The structural reasons were identical to what’s happening in construction today: everyone had a fax line, the systems didn’t talk to each other, the format had legal standing and switching meant convincing thousands of independent providers to adopt a new standard simultaneously.
Healthcare’s fax problem didn’t get solved because a better technology appeared. Better technologies had existed for a decade. It got solved when the Centers for Medicare & Medicaid Services issued a mandate in 2025 requiring electronic exchange, with a hard deadline and financial stakes. The technology wasn’t the forcing function. Accountability was.
Construction’s email problem has the same architecture. Email persists not because nobody knows it’s a problem — construction professionals are among the most practically intelligent people in any industry. It persists because it’s the lowest common denominator in a fragmented, project-based ecosystem where switching costs fall on everyone simultaneously and the benefit of switching doesn’t fully materialize unless every firm on the project makes the move together.
That, folks, is a standardization problem.
What Standardization Actually Does
Firms that standardize project communication — a common document environment, structured RFI workflows, markup and review processes that every stakeholder on the project can touch — don’t just move faster. They manage differently.
When project information lives in a shared, structured system instead of 17 inboxes, decisions happen while there’s still time to act on them. RFIs get answered. Revisions reach the field before the work gets done wrong. Accountability is visible without anyone having to reconstruct a thread at 11 p.m. before a deposition.
Pinnacle Engineering put this into practice with Bluebeam Revu and Studio. Before the transition, emails piled up with conflicting versions of the same PDF, client updates were delayed and tracking changes across disciplines required constant back-and-forth. After standardizing on a shared platform, the firm cut document response times by 10% to 20% and reduced the design revision cycles that had been killing its schedules.

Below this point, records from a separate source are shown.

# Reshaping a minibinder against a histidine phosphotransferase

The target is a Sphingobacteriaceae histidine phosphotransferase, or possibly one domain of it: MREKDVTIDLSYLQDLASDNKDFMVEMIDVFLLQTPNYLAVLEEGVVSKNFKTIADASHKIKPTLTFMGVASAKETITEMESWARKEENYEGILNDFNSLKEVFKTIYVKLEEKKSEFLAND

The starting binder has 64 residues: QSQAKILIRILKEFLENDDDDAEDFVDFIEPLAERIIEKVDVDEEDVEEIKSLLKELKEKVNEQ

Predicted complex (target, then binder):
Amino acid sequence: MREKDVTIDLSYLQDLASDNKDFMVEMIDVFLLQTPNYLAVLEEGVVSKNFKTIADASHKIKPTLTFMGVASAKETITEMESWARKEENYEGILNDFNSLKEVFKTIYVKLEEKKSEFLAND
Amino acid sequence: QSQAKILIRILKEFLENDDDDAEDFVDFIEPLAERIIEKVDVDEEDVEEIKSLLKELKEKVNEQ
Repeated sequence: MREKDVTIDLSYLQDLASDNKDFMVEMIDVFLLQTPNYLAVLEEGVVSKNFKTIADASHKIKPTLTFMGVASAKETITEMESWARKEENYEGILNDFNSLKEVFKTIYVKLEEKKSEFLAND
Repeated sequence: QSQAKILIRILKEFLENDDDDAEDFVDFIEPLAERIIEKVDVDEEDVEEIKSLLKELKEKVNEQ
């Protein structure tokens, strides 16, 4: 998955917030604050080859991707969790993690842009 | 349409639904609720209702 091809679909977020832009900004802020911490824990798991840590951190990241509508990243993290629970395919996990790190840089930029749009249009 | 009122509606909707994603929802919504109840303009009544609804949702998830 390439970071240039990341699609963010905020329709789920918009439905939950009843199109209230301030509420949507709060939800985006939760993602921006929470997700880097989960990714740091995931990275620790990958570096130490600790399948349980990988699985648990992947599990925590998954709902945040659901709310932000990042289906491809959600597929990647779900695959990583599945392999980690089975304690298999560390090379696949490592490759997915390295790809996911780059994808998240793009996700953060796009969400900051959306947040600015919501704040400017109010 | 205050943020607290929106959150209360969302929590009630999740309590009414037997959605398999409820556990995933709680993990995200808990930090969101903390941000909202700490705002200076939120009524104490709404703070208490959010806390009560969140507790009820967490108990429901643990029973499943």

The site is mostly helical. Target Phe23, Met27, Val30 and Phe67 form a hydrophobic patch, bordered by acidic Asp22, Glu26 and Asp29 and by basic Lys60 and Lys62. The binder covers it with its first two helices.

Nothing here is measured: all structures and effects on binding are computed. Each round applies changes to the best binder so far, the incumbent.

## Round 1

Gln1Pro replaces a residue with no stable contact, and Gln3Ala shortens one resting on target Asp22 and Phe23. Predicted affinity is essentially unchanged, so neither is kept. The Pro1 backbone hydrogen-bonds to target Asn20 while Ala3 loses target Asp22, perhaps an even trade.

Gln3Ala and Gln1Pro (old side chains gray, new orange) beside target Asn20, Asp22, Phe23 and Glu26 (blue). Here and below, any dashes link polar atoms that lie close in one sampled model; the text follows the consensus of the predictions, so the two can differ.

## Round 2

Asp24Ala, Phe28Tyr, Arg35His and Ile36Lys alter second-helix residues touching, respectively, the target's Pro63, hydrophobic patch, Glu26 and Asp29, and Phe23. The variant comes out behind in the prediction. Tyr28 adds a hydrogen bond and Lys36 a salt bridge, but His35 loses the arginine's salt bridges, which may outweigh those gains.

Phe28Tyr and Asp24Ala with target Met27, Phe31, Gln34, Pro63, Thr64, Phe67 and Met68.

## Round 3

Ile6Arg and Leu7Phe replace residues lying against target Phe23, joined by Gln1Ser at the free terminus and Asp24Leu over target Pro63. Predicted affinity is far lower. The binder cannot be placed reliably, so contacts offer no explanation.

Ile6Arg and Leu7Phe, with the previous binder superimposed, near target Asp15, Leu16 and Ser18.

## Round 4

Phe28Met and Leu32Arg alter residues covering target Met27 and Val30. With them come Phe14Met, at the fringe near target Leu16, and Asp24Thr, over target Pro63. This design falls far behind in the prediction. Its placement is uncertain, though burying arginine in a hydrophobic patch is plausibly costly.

Firms with documented quality and communication standards keep rework below 5% of project budget. Firms without them run two to three times that rate. That’s not a marginal difference. On a $30 million project running 6% margins, the gap between 5% rework and 10% rework is the difference between a profitable job and a year of work that cost the company money.

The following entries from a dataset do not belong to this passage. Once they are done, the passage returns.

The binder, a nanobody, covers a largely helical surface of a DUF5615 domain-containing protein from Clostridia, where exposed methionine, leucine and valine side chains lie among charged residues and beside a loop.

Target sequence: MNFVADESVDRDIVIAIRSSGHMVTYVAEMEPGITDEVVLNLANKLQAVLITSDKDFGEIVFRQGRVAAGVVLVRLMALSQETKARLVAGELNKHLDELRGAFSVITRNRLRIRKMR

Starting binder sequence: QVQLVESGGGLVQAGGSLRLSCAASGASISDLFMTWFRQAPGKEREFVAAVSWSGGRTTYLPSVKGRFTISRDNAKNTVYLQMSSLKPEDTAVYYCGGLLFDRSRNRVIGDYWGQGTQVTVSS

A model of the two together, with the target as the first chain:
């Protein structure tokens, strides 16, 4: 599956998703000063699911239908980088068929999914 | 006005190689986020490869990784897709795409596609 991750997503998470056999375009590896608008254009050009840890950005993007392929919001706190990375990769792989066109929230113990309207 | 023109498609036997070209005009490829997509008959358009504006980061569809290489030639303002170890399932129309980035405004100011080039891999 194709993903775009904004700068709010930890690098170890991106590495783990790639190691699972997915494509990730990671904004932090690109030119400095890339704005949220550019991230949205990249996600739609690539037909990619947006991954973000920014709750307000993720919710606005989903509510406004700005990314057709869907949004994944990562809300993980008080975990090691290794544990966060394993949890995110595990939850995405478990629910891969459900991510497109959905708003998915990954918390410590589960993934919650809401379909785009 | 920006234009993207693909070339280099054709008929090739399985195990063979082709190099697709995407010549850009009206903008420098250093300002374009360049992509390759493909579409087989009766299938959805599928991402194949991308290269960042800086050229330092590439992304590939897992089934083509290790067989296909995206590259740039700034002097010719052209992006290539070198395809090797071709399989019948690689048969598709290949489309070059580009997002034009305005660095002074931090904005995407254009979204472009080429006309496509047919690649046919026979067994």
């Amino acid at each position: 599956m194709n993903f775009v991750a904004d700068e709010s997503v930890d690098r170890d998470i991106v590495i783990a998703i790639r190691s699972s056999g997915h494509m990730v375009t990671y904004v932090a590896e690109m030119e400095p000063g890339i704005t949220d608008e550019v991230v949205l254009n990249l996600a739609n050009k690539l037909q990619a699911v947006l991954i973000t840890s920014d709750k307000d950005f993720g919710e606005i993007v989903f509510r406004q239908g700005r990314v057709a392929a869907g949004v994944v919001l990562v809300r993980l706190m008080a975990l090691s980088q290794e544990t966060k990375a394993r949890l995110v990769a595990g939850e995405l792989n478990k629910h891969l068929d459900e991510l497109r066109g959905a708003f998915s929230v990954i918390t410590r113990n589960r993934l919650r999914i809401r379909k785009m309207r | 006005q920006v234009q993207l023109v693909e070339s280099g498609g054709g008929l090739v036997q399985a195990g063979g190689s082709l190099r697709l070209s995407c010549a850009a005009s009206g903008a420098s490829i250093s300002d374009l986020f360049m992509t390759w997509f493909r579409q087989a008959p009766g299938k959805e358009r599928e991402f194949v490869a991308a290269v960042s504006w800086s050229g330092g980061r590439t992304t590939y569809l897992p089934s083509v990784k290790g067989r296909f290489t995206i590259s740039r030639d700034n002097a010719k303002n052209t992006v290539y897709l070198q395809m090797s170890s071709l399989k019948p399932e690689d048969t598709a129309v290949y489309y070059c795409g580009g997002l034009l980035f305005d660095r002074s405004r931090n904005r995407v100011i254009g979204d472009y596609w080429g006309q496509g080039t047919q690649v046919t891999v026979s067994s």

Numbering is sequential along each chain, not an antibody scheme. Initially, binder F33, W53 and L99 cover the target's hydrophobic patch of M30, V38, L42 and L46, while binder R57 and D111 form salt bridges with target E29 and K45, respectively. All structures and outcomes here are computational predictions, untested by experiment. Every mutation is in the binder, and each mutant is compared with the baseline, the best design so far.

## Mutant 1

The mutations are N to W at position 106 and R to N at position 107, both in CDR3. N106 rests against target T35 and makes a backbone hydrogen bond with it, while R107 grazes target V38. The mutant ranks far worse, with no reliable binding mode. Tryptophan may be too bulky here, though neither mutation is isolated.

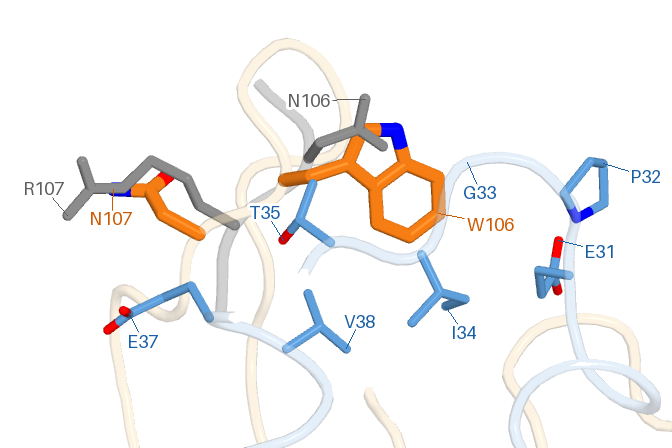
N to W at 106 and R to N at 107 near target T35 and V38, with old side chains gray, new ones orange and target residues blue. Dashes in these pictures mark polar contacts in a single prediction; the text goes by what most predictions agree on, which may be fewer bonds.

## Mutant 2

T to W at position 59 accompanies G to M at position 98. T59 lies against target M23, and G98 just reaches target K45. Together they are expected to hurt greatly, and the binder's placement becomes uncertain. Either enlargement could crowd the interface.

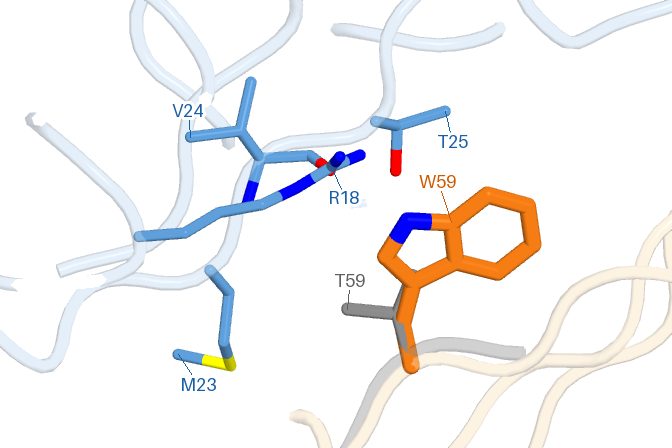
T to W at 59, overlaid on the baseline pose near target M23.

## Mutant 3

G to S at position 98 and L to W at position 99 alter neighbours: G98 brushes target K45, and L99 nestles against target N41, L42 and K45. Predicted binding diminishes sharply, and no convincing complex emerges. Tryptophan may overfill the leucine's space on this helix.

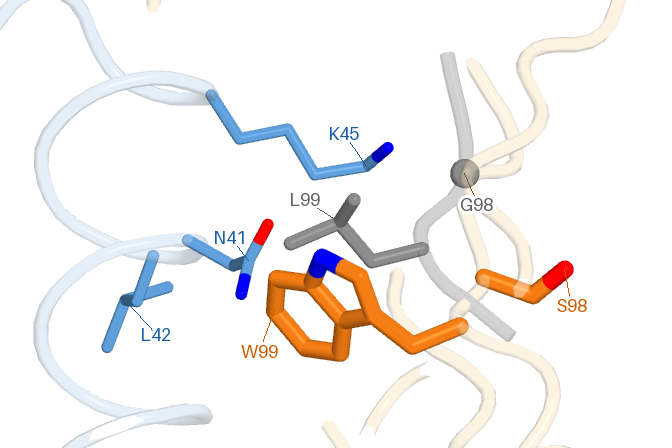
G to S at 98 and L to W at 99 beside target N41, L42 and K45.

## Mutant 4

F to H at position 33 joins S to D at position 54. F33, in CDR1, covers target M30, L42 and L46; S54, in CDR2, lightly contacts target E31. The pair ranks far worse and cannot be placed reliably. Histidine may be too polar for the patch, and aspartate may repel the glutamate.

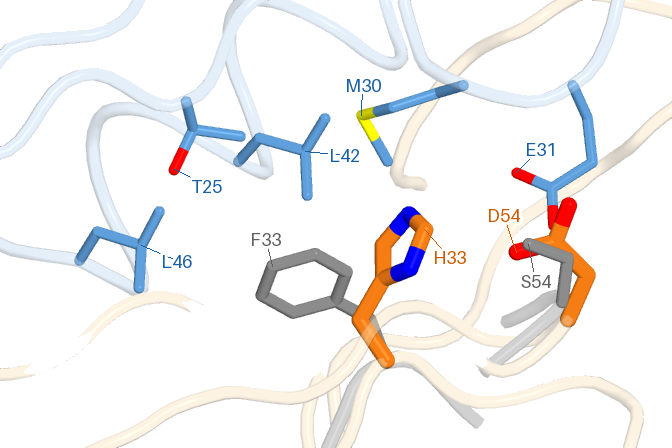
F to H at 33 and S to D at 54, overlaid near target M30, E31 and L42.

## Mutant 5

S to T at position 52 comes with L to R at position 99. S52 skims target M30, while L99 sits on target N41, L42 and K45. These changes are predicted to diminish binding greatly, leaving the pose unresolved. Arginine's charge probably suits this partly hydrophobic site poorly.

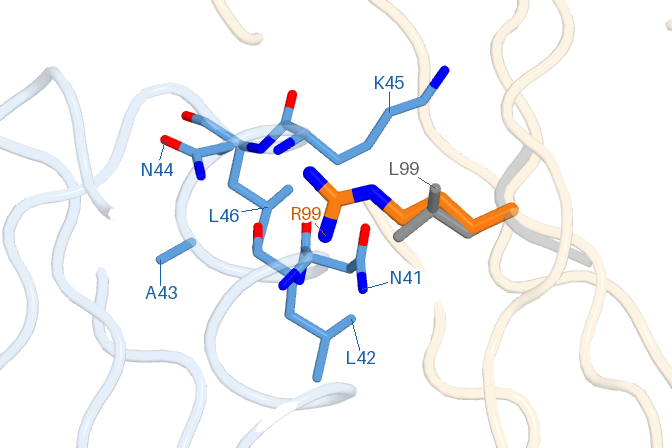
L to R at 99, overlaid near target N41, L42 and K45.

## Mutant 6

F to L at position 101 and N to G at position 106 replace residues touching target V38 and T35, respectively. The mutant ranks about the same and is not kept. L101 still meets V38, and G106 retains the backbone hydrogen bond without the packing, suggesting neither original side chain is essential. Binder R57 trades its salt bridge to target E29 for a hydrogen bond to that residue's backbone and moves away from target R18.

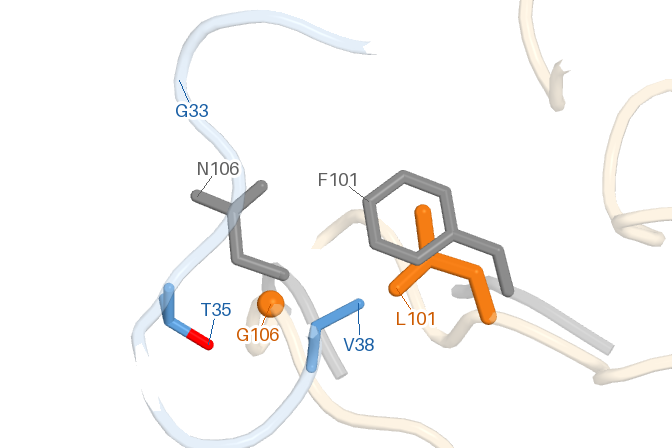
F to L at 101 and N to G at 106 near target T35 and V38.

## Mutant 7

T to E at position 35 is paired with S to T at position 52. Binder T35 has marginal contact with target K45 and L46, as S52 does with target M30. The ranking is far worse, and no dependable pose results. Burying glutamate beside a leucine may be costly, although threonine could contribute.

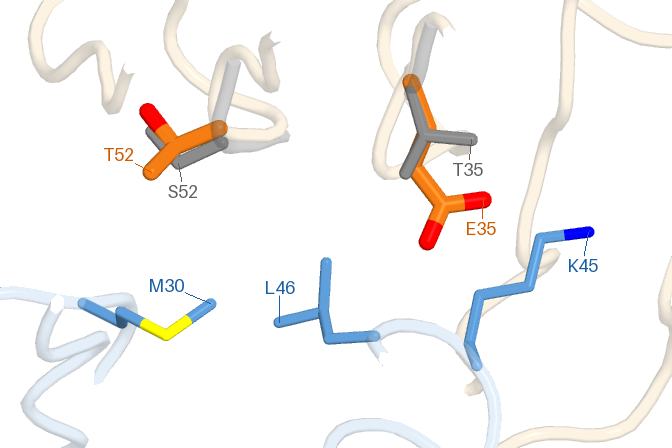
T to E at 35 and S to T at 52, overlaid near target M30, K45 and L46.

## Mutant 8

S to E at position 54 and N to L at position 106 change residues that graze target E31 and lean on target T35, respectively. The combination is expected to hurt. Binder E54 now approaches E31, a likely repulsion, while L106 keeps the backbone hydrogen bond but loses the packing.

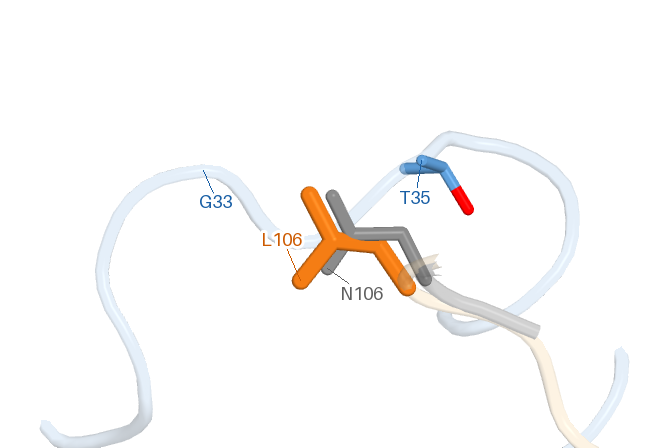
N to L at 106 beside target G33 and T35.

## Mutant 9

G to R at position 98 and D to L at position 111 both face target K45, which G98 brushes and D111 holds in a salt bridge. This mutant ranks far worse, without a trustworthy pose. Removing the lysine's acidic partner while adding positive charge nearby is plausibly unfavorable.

The internal champion who brings this argument to leadership doesn’t need to sell software. What they need is to answer one question: What is our rework rate, and how much of it is a communication problem?
Because if the honest answer is “we don’t know,” that’s the first thing to fix.
The weather will delay a project for a day. A missed RFI will delay it for a week. An inbox that no one can search, audit or trust will delay it for the life of the project — and make the next dispute harder to defend.
The information was there. It was just in someone’s email.